Assigned task
Copy every entry verbatim and skip the pictures.

──────

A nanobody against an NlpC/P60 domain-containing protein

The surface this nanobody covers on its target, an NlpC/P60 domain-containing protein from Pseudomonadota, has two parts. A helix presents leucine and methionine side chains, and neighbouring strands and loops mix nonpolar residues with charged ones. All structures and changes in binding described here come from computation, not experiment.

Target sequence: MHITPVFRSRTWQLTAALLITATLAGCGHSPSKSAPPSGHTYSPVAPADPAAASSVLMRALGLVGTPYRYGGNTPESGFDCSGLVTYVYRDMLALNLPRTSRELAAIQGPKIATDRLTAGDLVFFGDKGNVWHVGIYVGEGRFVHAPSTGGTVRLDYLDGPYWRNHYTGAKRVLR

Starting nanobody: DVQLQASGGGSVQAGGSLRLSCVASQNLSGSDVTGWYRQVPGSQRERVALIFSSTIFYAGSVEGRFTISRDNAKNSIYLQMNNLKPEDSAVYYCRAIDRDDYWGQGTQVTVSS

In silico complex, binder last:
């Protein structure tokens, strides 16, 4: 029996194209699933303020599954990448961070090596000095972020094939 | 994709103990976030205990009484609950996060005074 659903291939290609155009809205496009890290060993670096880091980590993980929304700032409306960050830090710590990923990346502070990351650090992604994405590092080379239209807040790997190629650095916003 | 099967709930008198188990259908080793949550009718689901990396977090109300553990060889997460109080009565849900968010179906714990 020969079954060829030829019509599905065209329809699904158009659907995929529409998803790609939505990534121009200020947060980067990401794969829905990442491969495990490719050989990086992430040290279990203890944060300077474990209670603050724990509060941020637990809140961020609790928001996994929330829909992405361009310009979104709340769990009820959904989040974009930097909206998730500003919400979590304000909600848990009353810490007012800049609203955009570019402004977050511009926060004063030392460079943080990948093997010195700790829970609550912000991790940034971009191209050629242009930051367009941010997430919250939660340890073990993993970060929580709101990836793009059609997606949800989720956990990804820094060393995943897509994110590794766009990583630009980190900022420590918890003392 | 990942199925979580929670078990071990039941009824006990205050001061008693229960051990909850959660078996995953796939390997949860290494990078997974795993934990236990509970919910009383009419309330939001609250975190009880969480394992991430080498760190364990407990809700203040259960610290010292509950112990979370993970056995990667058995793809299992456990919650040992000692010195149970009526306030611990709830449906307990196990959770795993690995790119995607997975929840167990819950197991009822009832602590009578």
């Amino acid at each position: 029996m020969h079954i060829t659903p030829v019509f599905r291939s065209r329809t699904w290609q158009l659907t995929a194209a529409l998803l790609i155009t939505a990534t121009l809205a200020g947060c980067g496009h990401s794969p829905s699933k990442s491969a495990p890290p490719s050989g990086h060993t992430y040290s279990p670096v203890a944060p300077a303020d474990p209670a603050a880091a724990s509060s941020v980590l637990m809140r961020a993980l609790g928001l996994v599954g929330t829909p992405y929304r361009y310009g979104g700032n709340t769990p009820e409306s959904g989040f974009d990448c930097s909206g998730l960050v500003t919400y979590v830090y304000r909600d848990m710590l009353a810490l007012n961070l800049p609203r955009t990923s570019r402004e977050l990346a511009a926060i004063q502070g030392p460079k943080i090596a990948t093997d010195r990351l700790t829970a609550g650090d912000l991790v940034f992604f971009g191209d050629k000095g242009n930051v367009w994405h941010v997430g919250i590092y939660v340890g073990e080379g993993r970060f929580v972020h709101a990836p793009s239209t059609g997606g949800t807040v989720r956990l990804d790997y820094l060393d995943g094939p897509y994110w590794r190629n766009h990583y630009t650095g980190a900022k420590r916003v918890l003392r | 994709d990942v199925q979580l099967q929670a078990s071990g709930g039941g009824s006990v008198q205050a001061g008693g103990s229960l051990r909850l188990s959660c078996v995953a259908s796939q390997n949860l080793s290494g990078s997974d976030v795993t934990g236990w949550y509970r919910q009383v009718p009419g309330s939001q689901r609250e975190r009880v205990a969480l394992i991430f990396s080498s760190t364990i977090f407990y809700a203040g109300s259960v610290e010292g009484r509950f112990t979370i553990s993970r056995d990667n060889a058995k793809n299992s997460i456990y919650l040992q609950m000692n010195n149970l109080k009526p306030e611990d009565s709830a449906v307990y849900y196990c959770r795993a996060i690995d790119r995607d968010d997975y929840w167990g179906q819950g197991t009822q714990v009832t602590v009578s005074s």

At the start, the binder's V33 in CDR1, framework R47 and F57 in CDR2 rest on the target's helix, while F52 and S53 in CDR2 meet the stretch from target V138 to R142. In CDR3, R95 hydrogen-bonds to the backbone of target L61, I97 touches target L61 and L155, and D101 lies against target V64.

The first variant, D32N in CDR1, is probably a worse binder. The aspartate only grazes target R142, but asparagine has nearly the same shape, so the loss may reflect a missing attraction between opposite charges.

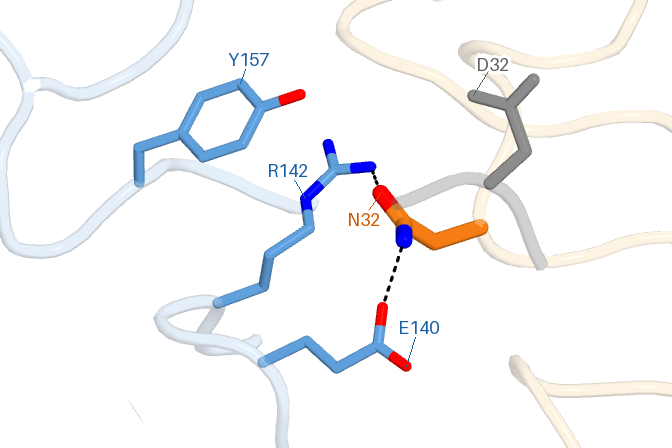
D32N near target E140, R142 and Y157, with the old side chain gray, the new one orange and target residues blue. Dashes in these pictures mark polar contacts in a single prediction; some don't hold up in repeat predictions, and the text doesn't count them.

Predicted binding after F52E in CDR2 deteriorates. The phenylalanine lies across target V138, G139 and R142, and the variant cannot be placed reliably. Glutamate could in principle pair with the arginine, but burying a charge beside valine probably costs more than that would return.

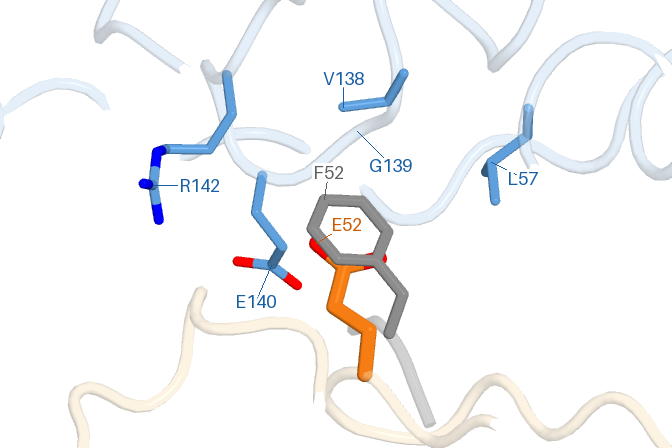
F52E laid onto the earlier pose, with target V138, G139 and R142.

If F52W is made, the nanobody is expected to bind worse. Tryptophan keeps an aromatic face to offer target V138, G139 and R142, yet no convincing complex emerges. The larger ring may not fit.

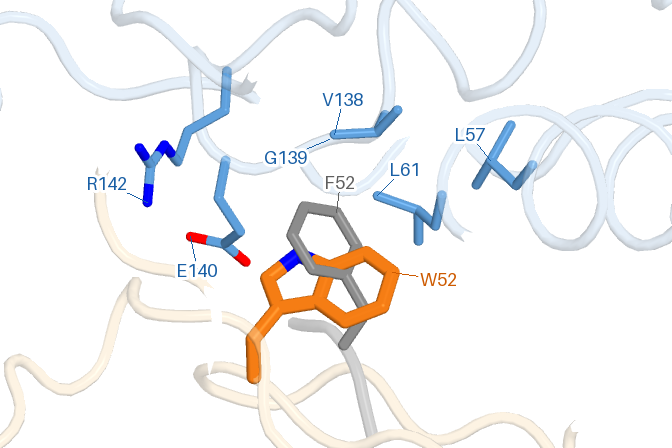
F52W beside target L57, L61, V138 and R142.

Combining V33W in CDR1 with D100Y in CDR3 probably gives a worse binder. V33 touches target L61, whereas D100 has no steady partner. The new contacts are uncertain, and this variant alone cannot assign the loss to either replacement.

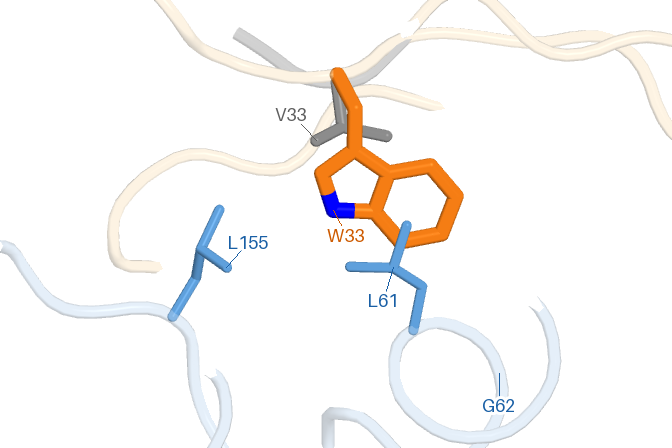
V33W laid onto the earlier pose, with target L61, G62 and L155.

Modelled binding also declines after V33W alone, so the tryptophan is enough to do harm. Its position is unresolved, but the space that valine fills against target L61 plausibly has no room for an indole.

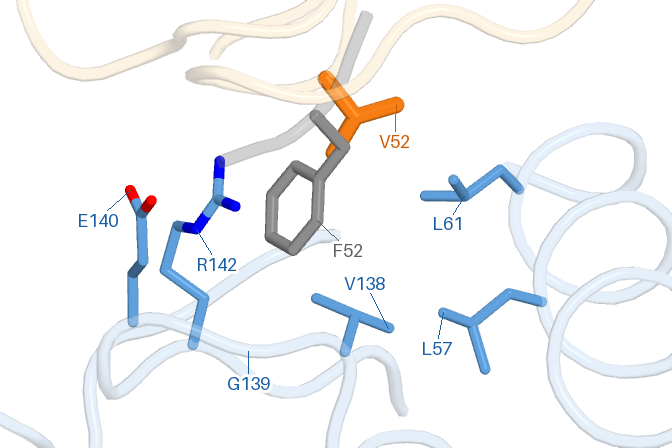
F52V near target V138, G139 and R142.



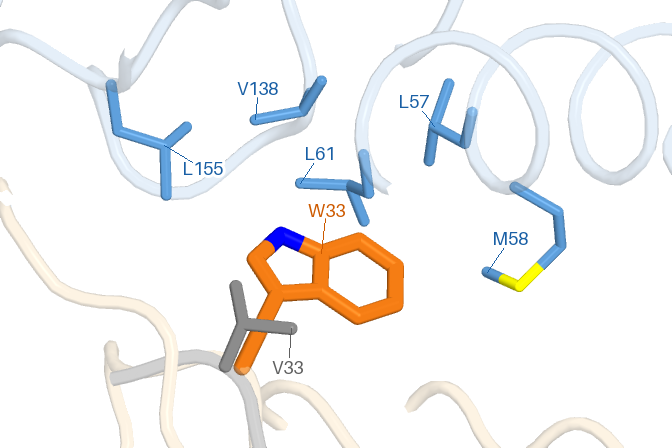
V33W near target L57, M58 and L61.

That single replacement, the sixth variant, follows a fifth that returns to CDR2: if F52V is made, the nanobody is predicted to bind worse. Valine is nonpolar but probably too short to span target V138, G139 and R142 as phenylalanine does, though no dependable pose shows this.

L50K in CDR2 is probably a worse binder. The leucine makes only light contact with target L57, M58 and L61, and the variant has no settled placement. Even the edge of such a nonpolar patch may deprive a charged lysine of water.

──────

Task response
A nanobody against an NlpC/P60 domain-containing protein

The surface this nanobody covers on its target, an NlpC/P60 domain-containing protein from Pseudomonadota, has two parts. A helix presents leucine and methionine side chains, and neighbouring strands and loops mix nonpolar residues with charged ones. All structures and changes in binding described here come from computation, not experiment.

Target sequence: MHITPVFRSRTWQLTAALLITATLAGCGHSPSKSAPPSGHTYSPVAPADPAAASSVLMRALGLVGTPYRYGGNTPESGFDCSGLVTYVYRDMLALNLPRTSRELAAIQGPKIATDRLTAGDLVFFGDKGNVWHVGIYVGEGRFVHAPSTGGTVRLDYLDGPYWRNHYTGAKRVLR

Starting nanobody: DVQLQASGGGSVQAGGSLRLSCVASQNLSGSDVTGWYRQVPGSQRERVALIFSSTIFYAGSVEGRFTISRDNAKNSIYLQMNNLKPEDSAVYYCRAIDRDDYWGQGTQVTVSS

In silico complex, binder last:
């Protein structure tokens, strides 16, 4: 029996194209699933303020599954990448961070090596000095972020094939 | 994709103990976030205990009484609950996060005074 659903291939290609155009809205496009890290060993670096880091980590993980929304700032409306960050830090710590990923990346502070990351650090992604994405590092080379239209807040790997190629650095916003 | 099967709930008198188990259908080793949550009718689901990396977090109300553990060889997460109080009565849900968010179906714990 020969079954060829030829019509599905065209329809699904158009659907995929529409998803790609939505990534121009200020947060980067990401794969829905990442491969495990490719050989990086992430040290279990203890944060300077474990209670603050724990509060941020637990809140961020609790928001996994929330829909992405361009310009979104709340769990009820959904989040974009930097909206998730500003919400979590304000909600848990009353810490007012800049609203955009570019402004977050511009926060004063030392460079943080990948093997010195700790829970609550912000991790940034971009191209050629242009930051367009941010997430919250939660340890073990993993970060929580709101990836793009059609997606949800989720956990990804820094060393995943897509994110590794766009990583630009980190900022420590918890003392 | 990942199925979580929670078990071990039941009824006990205050001061008693229960051990909850959660078996995953796939390997949860290494990078997974795993934990236990509970919910009383009419309330939001609250975190009880969480394992991430080498760190364990407990809700203040259960610290010292509950112990979370993970056995990667058995793809299992456990919650040992000692010195149970009526306030611990709830449906307990196990959770795993690995790119995607997975929840167990819950197991009822009832602590009578």
């Amino acid at each position: 029996m020969h079954i060829t659903p030829v019509f599905r291939s065209r329809t699904w290609q158009l659907t995929a194209a529409l998803l790609i155009t939505a990534t121009l809205a200020g947060c980067g496009h990401s794969p829905s699933k990442s491969a495990p890290p490719s050989g990086h060993t992430y040290s279990p670096v203890a944060p300077a303020d474990p209670a603050a880091a724990s509060s941020v980590l637990m809140r961020a993980l609790g928001l996994v599954g929330t829909p992405y929304r361009y310009g979104g700032n709340t769990p009820e409306s959904g989040f974009d990448c930097s909206g998730l960050v500003t919400y979590v830090y304000r909600d848990m710590l009353a810490l007012n961070l800049p609203r955009t990923s570019r402004e977050l990346a511009a926060i004063q502070g030392p460079k943080i090596a990948t093997d010195r990351l700790t829970a609550g650090d912000l991790v940034f992604f971009g191209d050629k000095g242009n930051v367009w994405h941010v997430g919250i590092y939660v340890g073990e080379g993993r970060f929580v972020h709101a990836p793009s239209t059609g997606g949800t807040v989720r956990l990804d790997y820094l060393d995943g094939p897509y994110w590794r190629n766009h990583y630009t650095g980190a900022k420590r916003v918890l003392r | 994709d990942v199925q979580l099967q929670a078990s071990g709930g039941g009824s006990v008198q205050a001061g008693g103990s229960l051990r909850l188990s959660c078996v995953a259908s796939q390997n949860l080793s290494g990078s997974d976030v795993t934990g236990w949550y509970r919910q009383v009718p009419g309330s939001q689901r609250e975190r009880v205990a969480l394992i991430f990396s080498s760190t364990i977090f407990y809700a203040g109300s259960v610290e010292g009484r509950f112990t979370i553990s993970r056995d990667n060889a058995k793809n299992s997460i456990y919650l040992q609950m000692n010195n149970l109080k009526p306030e611990d009565s709830a449906v307990y849900y196990c959770r795993a996060i690995d790119r995607d968010d997975y929840w167990g179906q819950g197991t009822q714990v009832t602590v009578s005074s």

At the start, the binder's V33 in CDR1, framework R47 and F57 in CDR2 rest on the target's helix, while F52 and S53 in CDR2 meet the stretch from target V138 to R142. In CDR3, R95 hydrogen-bonds to the backbone of target L61, I97 touches target L61 and L155, and D101 lies against target V64.

The first variant, D32N in CDR1, is probably a worse binder. The aspartate only grazes target R142, but asparagine has nearly the same shape, so the loss may reflect a missing attraction between opposite charges.

D32N near target E140, R142 and Y157, with the old side chain gray, the new one orange and target residues blue. Dashes in these pictures mark polar contacts in a single prediction; some don't hold up in repeat predictions, and the text doesn't count them.

Predicted binding after F52E in CDR2 deteriorates. The phenylalanine lies across target V138, G139 and R142, and the variant cannot be placed reliably. Glutamate could in principle pair with the arginine, but burying a charge beside valine probably costs more than that would return.

F52E laid onto the earlier pose, with target V138, G139 and R142.

If F52W is made, the nanobody is expected to bind worse. Tryptophan keeps an aromatic face to offer target V138, G139 and R142, yet no convincing complex emerges. The larger ring may not fit.

F52W beside target L57, L61, V138 and R142.

Combining V33W in CDR1 with D100Y in CDR3 probably gives a worse binder. V33 touches target L61, whereas D100 has no steady partner. The new contacts are uncertain, and this variant alone cannot assign the loss to either replacement.

V33W laid onto the earlier pose, with target L61, G62 and L155.

Modelled binding also declines after V33W alone, so the tryptophan is enough to do harm. Its position is unresolved, but the space that valine fills against target L61 plausibly has no room for an indole.

F52V near target V138, G139 and R142.



V33W near target L57, M58 and L61.

That single replacement, the sixth variant, follows a fifth that returns to CDR2: if F52V is made, the nanobody is predicted to bind worse. Valine is nonpolar but probably too short to span target V138, G139 and R142 as phenylalanine does, though no dependable pose shows this.

L50K in CDR2 is probably a worse binder. The leucine makes only light contact with target L57, M58 and L61, and the variant has no settled placement. Even the edge of such a nonpolar patch may deprive a charged lysine of water.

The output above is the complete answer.